• Commonwealth owes combined $470 million on various securities
  • General obligations and sales-tax debt will receive payments

Make no mistake about it: Puerto Rico will default in May on some of the $470 million it owes, according to Moody’s Investors Service.

The cash-strapped commonwealth is expected to fall short of paying $422 million to holders of bonds from the Government Development Bank, the credit rater said Friday in a report. It may also default on debt from the Employees Retirement System, Industrial Development Co. and Highways and Transportation Authority because the GDB has just $562 million in liquidity as of April 1, Moody’s said.

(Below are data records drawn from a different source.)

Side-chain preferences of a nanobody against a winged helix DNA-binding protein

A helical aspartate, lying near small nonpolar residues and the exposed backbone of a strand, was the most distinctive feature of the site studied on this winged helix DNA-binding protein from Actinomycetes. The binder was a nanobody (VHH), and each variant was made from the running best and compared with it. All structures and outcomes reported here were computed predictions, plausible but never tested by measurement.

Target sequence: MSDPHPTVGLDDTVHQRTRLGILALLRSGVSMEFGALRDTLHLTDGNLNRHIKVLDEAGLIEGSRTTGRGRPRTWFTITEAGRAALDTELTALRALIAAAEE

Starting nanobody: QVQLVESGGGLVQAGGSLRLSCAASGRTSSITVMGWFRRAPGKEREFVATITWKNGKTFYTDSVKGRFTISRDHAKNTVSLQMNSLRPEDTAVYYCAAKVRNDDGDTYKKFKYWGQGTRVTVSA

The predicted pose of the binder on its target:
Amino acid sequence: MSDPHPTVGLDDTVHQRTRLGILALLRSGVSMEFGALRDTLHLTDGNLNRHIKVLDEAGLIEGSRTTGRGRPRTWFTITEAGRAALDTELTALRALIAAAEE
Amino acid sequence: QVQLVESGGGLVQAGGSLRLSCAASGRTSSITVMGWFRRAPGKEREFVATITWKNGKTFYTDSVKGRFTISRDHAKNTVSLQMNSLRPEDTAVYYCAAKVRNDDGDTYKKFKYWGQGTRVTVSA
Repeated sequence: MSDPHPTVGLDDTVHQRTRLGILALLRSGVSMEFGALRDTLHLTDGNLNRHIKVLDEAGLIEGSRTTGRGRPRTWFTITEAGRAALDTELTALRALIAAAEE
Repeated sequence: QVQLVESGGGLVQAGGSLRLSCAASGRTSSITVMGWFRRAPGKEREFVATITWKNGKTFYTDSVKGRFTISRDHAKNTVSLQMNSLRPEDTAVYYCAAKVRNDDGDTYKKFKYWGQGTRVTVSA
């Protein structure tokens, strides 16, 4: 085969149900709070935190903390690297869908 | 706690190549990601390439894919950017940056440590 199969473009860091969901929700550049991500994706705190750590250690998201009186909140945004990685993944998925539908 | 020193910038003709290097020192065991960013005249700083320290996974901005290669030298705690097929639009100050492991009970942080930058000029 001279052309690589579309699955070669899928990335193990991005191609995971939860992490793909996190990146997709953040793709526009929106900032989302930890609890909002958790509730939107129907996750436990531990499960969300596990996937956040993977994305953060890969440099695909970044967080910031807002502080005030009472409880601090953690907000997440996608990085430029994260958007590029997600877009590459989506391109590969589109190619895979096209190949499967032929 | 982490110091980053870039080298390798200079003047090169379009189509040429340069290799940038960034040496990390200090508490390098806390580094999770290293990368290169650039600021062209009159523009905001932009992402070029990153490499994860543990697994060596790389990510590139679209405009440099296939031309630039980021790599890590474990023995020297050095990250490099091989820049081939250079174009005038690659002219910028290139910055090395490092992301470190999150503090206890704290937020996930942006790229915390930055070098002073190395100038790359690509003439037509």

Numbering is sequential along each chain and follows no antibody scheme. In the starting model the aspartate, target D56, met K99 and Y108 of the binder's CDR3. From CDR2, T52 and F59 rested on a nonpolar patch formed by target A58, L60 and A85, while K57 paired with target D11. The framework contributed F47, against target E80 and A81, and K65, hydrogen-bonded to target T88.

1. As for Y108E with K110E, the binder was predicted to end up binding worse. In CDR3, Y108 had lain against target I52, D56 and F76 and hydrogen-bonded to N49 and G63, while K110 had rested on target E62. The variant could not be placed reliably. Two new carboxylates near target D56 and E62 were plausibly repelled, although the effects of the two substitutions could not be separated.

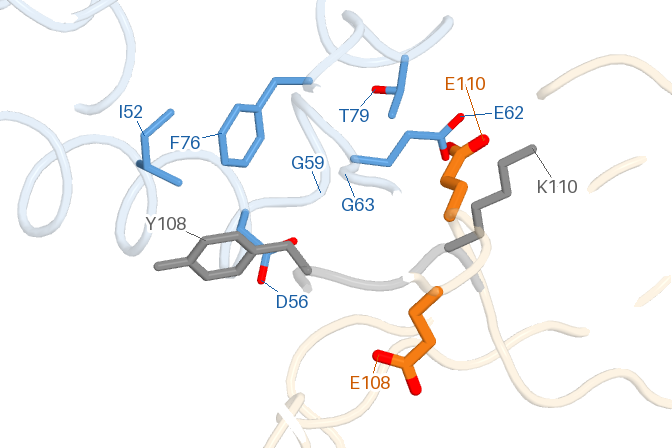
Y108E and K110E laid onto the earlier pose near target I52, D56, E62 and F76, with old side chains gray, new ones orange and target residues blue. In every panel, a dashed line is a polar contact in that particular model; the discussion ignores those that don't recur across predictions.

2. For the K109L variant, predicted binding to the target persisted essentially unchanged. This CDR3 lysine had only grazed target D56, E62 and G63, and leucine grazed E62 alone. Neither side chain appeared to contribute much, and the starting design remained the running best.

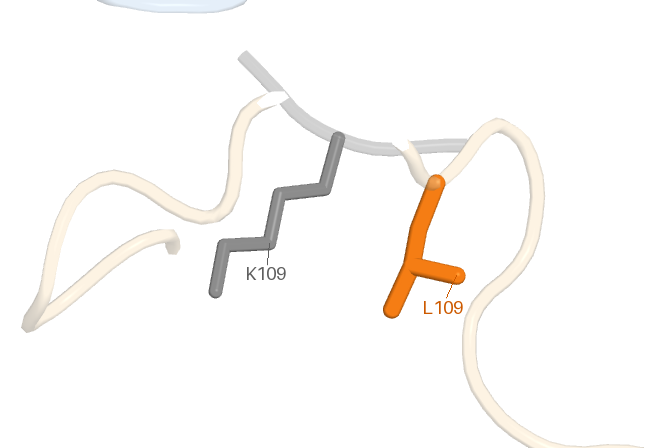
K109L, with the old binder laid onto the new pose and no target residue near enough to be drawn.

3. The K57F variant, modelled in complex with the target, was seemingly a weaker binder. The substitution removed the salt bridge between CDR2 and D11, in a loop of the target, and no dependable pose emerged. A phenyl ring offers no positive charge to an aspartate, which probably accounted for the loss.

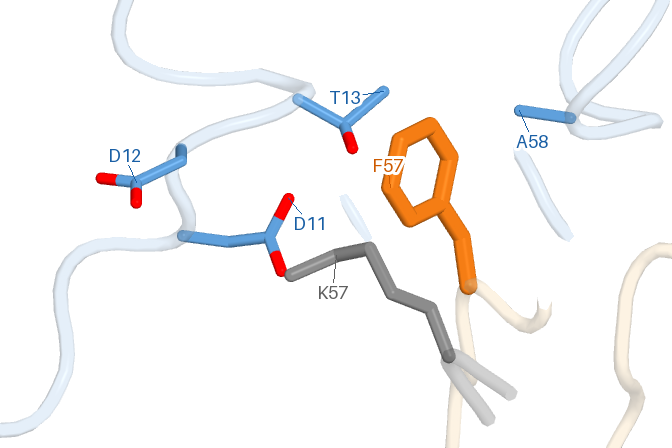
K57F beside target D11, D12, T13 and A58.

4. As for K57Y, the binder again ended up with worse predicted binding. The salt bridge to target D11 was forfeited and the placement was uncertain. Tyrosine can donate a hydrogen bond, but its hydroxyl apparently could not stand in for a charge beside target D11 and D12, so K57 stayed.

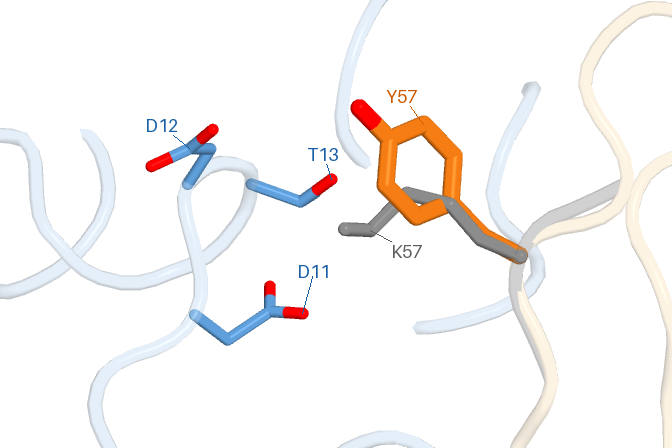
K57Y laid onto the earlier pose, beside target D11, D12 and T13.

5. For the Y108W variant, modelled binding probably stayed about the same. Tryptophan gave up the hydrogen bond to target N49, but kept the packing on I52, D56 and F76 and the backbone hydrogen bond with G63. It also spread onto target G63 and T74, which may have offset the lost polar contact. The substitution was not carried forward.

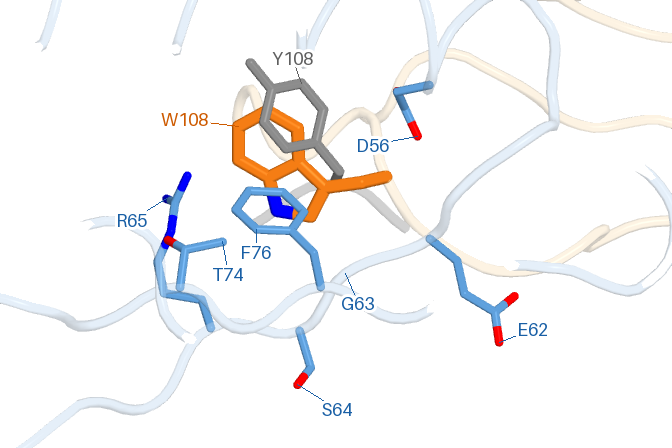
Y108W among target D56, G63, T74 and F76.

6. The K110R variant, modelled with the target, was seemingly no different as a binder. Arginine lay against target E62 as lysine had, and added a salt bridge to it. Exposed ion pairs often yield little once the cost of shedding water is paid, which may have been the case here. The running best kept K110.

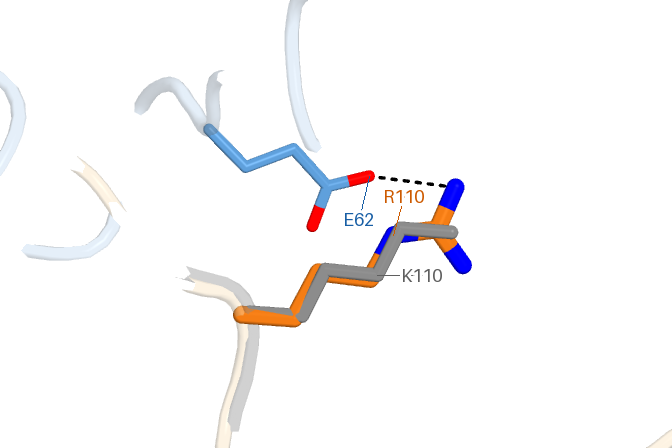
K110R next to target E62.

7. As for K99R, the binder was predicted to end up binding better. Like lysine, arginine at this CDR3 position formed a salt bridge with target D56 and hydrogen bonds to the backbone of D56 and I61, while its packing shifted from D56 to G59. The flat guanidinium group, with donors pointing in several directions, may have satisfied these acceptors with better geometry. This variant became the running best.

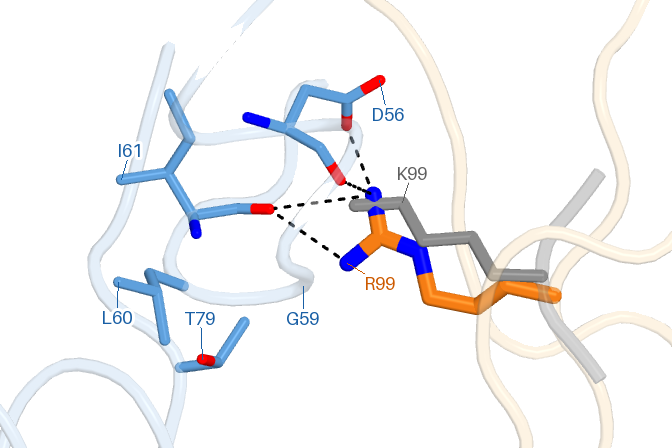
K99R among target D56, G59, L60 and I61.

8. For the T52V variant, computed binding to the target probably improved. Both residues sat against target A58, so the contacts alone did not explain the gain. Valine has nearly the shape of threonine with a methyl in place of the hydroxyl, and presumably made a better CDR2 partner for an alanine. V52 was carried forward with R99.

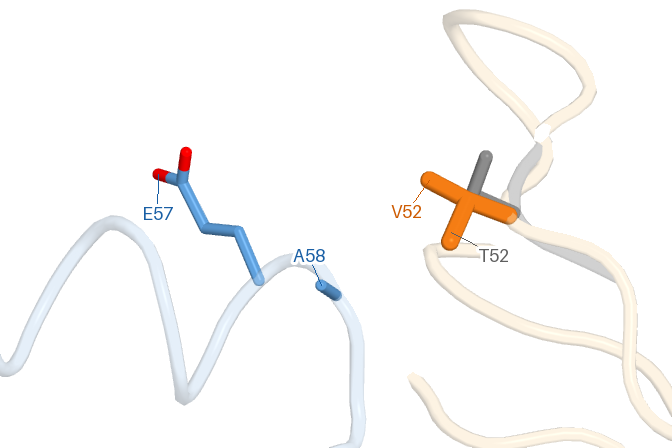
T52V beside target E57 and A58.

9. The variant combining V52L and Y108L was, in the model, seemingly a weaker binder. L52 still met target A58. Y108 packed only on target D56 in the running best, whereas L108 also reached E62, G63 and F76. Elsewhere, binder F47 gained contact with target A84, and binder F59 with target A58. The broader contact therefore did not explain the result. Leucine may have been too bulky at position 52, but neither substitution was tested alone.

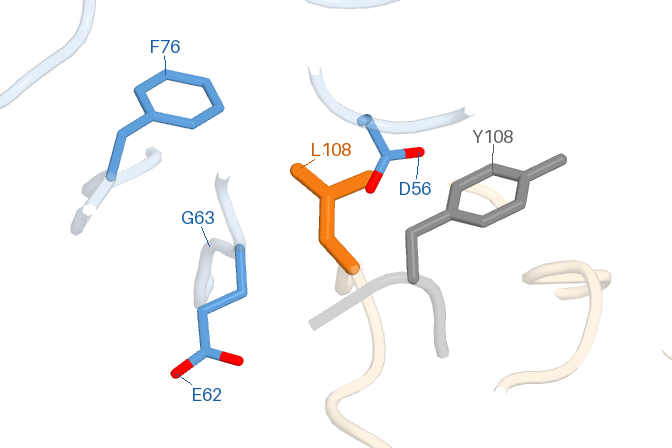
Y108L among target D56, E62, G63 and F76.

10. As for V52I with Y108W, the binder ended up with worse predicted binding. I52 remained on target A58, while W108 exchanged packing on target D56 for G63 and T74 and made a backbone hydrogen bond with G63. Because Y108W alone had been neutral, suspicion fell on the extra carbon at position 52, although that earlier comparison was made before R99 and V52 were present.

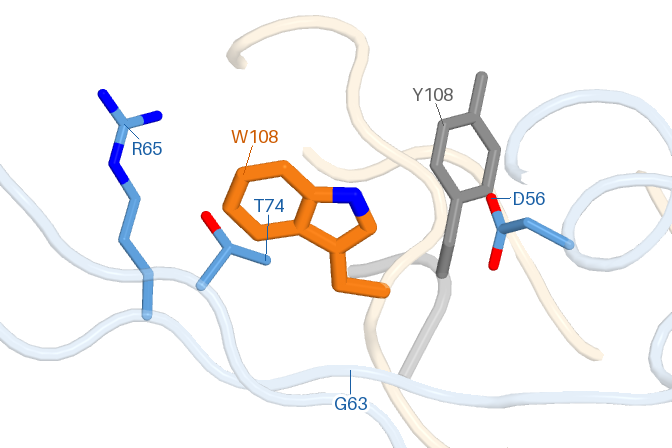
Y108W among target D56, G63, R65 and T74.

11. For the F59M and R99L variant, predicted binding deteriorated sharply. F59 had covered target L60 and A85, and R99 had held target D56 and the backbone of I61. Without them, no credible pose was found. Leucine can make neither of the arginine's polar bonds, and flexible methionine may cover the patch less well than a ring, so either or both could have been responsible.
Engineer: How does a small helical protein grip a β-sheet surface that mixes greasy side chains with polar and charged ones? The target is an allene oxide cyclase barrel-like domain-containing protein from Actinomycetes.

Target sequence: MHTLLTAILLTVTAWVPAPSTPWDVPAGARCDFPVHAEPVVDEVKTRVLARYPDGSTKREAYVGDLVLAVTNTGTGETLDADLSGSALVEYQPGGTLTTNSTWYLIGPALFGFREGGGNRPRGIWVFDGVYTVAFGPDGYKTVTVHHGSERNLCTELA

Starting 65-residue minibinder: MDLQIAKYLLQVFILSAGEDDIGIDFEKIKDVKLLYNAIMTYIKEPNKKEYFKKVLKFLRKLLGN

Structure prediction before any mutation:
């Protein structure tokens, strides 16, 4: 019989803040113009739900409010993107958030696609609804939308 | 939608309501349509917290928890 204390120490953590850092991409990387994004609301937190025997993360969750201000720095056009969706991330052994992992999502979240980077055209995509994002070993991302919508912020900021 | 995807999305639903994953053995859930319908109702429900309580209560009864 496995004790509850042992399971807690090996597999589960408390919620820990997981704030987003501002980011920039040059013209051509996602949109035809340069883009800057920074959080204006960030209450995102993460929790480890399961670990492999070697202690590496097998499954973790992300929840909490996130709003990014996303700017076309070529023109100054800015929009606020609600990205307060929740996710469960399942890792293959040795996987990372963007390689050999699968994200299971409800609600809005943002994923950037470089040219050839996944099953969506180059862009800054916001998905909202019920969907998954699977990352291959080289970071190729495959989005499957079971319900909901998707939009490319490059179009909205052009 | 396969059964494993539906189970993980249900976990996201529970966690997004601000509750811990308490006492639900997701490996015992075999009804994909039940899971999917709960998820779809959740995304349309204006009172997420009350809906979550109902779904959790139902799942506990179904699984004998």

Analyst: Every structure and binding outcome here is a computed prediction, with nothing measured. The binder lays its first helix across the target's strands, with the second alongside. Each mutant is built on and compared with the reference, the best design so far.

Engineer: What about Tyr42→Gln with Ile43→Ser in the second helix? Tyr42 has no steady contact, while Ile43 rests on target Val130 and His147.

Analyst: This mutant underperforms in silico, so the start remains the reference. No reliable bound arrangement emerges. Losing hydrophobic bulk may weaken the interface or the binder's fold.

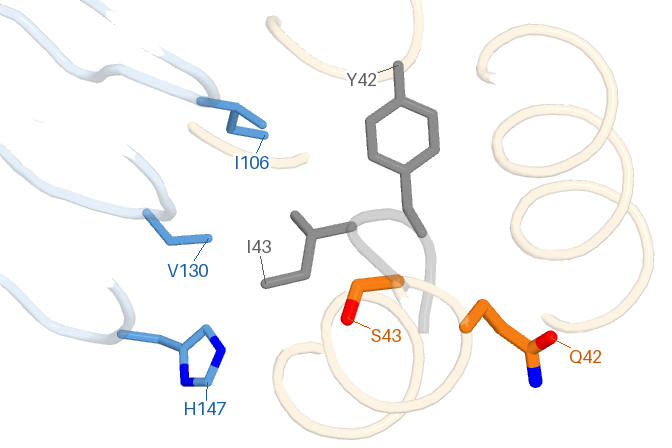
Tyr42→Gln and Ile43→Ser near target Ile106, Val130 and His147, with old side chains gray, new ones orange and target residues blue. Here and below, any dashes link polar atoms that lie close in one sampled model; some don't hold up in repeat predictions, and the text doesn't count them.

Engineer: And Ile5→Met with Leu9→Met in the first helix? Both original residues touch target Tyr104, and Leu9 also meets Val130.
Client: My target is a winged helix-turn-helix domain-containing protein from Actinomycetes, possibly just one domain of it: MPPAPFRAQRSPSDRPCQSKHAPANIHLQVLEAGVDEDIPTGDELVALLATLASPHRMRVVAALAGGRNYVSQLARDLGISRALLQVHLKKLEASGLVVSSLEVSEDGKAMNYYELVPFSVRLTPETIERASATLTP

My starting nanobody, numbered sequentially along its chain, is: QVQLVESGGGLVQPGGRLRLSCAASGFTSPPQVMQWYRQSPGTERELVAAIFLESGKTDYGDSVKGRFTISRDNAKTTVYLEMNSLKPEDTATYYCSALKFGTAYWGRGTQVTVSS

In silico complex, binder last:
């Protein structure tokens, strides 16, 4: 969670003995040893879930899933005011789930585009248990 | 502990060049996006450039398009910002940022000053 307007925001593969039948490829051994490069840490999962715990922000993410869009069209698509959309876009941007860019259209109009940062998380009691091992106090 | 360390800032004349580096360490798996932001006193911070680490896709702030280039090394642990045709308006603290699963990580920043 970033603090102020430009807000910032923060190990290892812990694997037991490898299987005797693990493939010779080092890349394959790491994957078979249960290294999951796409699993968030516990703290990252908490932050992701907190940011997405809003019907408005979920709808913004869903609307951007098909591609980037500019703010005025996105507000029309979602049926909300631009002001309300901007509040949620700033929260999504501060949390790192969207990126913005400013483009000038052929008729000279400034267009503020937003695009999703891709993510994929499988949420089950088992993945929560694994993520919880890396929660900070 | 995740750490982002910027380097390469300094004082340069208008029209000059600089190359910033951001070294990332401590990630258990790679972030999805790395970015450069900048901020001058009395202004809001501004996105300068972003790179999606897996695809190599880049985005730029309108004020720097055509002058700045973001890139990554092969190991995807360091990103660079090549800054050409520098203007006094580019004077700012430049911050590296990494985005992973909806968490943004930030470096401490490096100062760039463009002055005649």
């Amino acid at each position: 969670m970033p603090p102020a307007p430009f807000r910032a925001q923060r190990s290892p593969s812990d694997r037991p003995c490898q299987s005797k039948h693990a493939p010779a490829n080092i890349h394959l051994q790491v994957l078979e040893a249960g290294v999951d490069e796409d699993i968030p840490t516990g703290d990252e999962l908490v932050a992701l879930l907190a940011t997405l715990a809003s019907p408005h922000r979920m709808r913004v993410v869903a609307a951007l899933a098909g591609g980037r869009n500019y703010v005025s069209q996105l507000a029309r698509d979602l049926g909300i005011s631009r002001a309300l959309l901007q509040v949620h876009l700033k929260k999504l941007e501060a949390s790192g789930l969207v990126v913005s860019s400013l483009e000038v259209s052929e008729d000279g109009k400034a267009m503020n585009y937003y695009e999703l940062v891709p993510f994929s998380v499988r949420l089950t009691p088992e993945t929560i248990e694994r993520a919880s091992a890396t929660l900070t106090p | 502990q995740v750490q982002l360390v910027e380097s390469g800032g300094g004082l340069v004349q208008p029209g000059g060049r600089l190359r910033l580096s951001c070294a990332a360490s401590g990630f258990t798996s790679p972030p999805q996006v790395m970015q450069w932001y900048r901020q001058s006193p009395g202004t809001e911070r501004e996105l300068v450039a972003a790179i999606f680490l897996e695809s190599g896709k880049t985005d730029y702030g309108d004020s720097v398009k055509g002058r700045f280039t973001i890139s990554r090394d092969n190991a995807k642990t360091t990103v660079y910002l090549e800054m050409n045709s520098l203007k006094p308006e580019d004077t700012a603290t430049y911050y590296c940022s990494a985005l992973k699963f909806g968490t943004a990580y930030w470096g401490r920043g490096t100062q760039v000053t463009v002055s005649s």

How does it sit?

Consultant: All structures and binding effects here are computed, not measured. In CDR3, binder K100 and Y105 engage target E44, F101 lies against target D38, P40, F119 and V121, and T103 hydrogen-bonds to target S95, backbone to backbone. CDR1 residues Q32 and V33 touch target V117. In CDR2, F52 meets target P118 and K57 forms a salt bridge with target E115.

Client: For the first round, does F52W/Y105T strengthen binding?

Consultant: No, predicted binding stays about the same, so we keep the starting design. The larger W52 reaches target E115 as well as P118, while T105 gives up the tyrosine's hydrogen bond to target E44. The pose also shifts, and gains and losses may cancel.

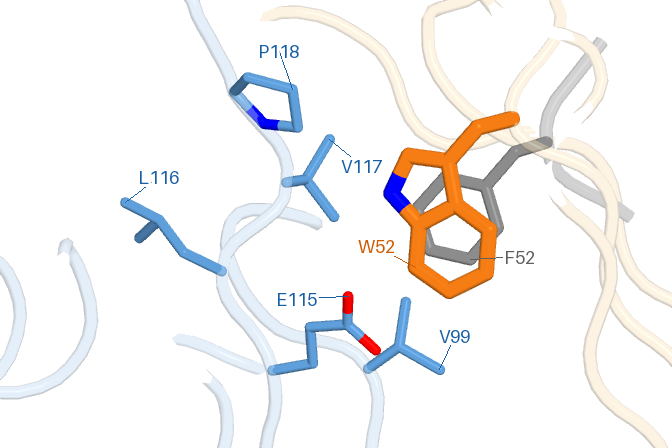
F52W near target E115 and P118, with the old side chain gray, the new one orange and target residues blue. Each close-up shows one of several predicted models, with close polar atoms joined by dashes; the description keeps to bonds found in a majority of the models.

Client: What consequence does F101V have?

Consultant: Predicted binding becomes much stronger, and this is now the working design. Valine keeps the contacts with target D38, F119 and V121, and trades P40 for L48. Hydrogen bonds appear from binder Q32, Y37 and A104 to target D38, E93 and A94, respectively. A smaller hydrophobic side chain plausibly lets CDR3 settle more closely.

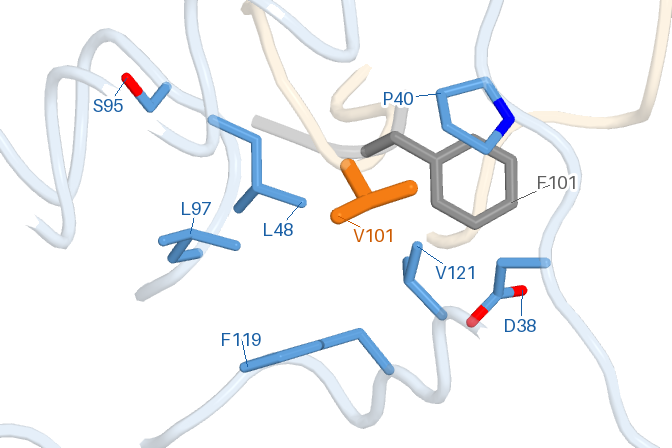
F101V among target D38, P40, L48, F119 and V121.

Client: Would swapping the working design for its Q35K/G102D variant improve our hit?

“These impending defaults would follow the government’s efforts to emphasize its severe cash depletion during the past year,” Moody’s analysts led by Ted Hampton and Emily Raimes wrote. “Even if federal oversight legislation is passed by the end of next week, Puerto Rico will still default because the commonwealth treasury and the GDB, which has long been the government’s fiscal agent, have insufficient liquidity for upcoming debt payments.”

Moody’s expects Puerto Rico to pay the less than $3 million owed to holders of general-obligation bonds and securities guaranteed by the commonwealth’s constitution to “avoid the almost certain litigation that would quickly follow.” Sales-tax backed debt, known by the Spanish acronym Cofina, will pay with funds already deposited with the trustee.

Appropriation debt from the Public Finance Corp., which accounts for 75 percent of all Puerto Rico defaults so far, will fail to pay yet again, Moody’s said.